If Collison does so, he will find his groove.
For the season, Carter is shooting 46.7 percent from mid-range. His overall three-point percentage sits at an impressive 39.8 percent, but Carter's bread-and-butter has been from above the break.
An area where he's converting a stellar 44.2 percent.
As for Mayo, what more can we say? He's already topped 20 points in 11 outings and 30 in three.
That includes a 40-point performance against James Harden and the Houston Rockets.
This has come by virtue of Mayo shooting a league-best 53.0 percent on three-point attempts. He's shooting 40.9 percent from the corner and 55.9 percent from above the break.
Mayo is also connecting on 42.2 percent of his mid-range attempts. As long as Collison trusts Mayo and Carter coming off of screens, their curl-and-catch game will work to perfection.
In turn, Collison will reach his expected form.
For the season, Darren Collison is shooting 42.4 percent from mid-range.

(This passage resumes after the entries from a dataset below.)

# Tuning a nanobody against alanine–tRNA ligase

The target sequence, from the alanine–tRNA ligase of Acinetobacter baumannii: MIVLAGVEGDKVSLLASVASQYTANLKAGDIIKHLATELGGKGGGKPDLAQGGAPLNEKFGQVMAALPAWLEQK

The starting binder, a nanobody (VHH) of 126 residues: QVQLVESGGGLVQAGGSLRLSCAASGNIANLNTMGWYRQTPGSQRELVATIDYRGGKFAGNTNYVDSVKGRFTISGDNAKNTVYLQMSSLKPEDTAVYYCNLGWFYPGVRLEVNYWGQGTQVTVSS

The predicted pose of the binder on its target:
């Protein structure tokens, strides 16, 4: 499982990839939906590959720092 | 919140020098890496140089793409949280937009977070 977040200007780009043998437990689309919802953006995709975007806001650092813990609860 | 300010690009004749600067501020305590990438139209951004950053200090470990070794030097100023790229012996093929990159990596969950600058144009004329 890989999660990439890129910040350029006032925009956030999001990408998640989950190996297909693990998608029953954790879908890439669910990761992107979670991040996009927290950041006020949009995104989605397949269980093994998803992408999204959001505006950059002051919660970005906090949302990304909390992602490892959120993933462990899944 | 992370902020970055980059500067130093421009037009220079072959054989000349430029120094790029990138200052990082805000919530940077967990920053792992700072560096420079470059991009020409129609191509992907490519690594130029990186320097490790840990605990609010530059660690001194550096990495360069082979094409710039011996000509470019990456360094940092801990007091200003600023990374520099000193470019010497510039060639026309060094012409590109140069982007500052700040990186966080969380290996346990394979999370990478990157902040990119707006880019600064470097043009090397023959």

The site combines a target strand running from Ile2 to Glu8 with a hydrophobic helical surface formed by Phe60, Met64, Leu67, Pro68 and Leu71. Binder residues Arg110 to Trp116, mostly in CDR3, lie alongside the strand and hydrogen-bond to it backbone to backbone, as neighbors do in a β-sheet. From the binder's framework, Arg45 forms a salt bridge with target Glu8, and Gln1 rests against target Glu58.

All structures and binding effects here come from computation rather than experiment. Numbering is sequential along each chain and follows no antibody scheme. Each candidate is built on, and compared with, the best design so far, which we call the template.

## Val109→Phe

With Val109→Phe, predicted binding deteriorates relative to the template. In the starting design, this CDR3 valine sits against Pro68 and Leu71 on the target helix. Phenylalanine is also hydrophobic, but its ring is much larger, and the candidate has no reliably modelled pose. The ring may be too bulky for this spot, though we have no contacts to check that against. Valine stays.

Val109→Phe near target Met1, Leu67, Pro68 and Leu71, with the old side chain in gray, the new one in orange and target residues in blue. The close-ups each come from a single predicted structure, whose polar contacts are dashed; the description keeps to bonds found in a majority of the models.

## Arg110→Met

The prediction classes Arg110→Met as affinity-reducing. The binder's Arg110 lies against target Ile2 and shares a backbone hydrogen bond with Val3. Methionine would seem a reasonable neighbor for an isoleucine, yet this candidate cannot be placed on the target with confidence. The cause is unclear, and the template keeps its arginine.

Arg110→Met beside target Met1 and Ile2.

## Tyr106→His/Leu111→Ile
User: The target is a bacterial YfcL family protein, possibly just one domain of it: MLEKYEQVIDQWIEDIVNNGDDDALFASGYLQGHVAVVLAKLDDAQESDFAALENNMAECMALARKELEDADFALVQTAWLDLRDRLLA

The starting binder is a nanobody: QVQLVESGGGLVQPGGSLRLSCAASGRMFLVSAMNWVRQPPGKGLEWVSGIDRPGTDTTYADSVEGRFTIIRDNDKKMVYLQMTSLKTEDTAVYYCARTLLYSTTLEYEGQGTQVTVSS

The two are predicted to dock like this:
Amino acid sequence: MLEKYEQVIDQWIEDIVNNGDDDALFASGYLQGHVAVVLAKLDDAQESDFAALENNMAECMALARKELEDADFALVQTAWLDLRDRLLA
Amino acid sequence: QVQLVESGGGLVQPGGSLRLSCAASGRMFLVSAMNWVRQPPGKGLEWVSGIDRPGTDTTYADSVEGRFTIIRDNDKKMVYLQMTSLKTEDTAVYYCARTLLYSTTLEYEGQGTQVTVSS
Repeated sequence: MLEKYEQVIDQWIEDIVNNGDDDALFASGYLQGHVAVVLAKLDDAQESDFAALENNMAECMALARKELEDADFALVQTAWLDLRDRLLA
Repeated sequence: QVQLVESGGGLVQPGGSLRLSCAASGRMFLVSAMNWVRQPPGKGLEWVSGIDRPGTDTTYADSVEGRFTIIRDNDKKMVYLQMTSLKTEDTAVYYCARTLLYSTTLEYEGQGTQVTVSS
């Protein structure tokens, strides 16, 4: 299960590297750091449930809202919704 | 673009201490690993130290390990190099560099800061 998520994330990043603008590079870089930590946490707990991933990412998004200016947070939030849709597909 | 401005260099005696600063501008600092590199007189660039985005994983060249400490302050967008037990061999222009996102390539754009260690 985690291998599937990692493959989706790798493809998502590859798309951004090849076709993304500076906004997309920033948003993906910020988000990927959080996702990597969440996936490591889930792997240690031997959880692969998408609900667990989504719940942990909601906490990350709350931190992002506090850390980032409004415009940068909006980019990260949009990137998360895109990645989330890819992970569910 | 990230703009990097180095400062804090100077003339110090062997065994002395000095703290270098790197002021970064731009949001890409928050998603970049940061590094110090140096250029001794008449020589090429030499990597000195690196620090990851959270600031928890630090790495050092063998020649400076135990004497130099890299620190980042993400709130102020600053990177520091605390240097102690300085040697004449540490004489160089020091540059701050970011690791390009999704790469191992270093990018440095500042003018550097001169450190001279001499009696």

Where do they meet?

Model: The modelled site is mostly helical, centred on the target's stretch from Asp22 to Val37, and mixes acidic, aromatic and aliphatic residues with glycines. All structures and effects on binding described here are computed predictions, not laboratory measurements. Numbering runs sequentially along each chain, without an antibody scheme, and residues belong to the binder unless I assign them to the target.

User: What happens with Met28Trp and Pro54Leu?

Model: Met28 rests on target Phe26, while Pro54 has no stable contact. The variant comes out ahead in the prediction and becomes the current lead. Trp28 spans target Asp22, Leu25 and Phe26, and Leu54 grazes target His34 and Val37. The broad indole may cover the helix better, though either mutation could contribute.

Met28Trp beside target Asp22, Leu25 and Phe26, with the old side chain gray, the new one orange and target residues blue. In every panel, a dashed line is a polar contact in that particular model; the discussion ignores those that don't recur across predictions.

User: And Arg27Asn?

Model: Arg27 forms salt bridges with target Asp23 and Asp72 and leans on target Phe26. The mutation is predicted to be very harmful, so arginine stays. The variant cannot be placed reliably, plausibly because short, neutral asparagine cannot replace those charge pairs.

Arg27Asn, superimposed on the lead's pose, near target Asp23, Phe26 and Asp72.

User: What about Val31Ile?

He's shooting just 33.3 percent on corner threes and 28.6 percent from above the break. His overall number sits at 28.6 percent from beyond the arc.
Take a few steps inside the line and you'll be golden, Mr. Collison.

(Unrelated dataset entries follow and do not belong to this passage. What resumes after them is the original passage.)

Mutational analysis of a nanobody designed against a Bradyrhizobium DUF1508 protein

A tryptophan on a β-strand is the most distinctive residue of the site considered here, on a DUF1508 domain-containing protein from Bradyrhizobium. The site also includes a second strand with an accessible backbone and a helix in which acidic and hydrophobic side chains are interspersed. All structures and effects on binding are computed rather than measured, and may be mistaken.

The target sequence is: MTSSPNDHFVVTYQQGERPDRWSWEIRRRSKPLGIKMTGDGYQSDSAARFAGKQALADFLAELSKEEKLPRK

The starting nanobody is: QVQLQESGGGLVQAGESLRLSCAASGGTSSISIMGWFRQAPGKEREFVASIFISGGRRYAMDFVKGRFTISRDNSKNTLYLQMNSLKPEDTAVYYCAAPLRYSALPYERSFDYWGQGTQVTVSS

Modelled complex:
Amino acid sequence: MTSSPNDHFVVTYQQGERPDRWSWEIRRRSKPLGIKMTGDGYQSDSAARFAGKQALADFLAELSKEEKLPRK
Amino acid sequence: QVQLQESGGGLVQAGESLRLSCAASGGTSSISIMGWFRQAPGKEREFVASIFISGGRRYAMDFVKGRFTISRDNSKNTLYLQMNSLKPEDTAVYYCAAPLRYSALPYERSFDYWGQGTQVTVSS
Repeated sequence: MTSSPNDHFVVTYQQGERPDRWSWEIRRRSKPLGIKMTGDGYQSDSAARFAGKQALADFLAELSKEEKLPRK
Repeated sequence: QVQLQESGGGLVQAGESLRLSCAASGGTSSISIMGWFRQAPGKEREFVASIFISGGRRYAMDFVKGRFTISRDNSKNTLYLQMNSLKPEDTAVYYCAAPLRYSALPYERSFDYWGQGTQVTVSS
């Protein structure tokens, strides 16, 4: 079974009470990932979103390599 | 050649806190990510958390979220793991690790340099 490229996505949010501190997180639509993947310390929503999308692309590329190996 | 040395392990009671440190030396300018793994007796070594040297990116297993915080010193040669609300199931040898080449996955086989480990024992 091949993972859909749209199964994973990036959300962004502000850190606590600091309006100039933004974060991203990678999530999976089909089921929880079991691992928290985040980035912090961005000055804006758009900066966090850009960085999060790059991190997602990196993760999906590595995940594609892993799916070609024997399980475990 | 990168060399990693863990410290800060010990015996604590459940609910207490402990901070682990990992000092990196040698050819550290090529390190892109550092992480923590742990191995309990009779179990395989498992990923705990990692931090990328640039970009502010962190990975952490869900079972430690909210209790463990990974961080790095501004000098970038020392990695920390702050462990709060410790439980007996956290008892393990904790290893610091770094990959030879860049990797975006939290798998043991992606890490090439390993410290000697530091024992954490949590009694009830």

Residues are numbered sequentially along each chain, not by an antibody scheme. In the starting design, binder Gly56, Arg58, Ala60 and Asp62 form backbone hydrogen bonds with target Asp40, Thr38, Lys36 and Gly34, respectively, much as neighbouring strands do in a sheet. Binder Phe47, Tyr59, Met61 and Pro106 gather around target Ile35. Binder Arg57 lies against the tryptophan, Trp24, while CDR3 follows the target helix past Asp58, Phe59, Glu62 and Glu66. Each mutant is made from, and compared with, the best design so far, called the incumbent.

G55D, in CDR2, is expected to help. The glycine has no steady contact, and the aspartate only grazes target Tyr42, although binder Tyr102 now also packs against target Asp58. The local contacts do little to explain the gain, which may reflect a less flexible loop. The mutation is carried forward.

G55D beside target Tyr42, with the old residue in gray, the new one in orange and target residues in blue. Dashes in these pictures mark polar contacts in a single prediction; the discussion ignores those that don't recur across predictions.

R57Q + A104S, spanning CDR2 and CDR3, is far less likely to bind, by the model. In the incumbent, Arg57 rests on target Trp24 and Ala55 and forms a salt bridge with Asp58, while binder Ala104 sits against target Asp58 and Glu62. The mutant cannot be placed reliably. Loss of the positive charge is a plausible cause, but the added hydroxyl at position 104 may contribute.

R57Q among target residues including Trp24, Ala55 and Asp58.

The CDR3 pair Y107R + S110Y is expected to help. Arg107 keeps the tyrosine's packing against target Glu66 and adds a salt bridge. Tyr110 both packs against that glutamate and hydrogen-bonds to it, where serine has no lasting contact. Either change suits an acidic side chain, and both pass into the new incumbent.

Collison is shooting 45.5 percent from 16 feet to the three-point line. That number dips to 28.6 beyond it.
He's also shooting 29.6 percent from 10-to-15 feet.
In other words, Collison should primarily be searching for jump shots from 16-to-23 feet. Otherwise, the chance of converting drops rather drastically for him.
And this isn't a new trend.
Although he has always been solid from 10-to-15 feet—shooting 40.2 percent in 2011-12—his bread-and-butter is the 16-to-23 foot jumper. He shot 45.3 percent on 161 attempts in 2011-12.
For his career, he's shooting 43.7 percent from said range.
16-to-23 feet away from the basket is the place to be if Collison is hoping to convert his jump shots. As soon as he makes the adjustment, his all-around game will open up as defenders step up on him.
As we all know, Collison is quick enough to blow by even the best defender.
You couldn't name five people in the NBA as quick in the half court or explosively fast in the open court as Darren Collison.
The issue is, Collison strays away from his greatest strength and becomes a half-court point guard. Although that is to be expected from time-to-time, Collison has the athleticism around him to push the pace in Dallas.
So why isn't he?
As a team, the Mavericks are running 15.5 percent of their players out in transition. They rank fifth in the NBA at 1.21 points per transition possession.
The issue is, it is not Collison who is pushing it up the court. It is players such as O.J. Mayo who handle the ball.
Collison needs to step up and take command of the game by demanding the ball come his way. In turn, he will be able to utilize his world-class open court abilities.
It is then that he will produce at the level expected of him. For proof, check his 58.4 percent shooting from the restricted area in 2012-13.
When Collison gets out and running, there's no way to slow him down.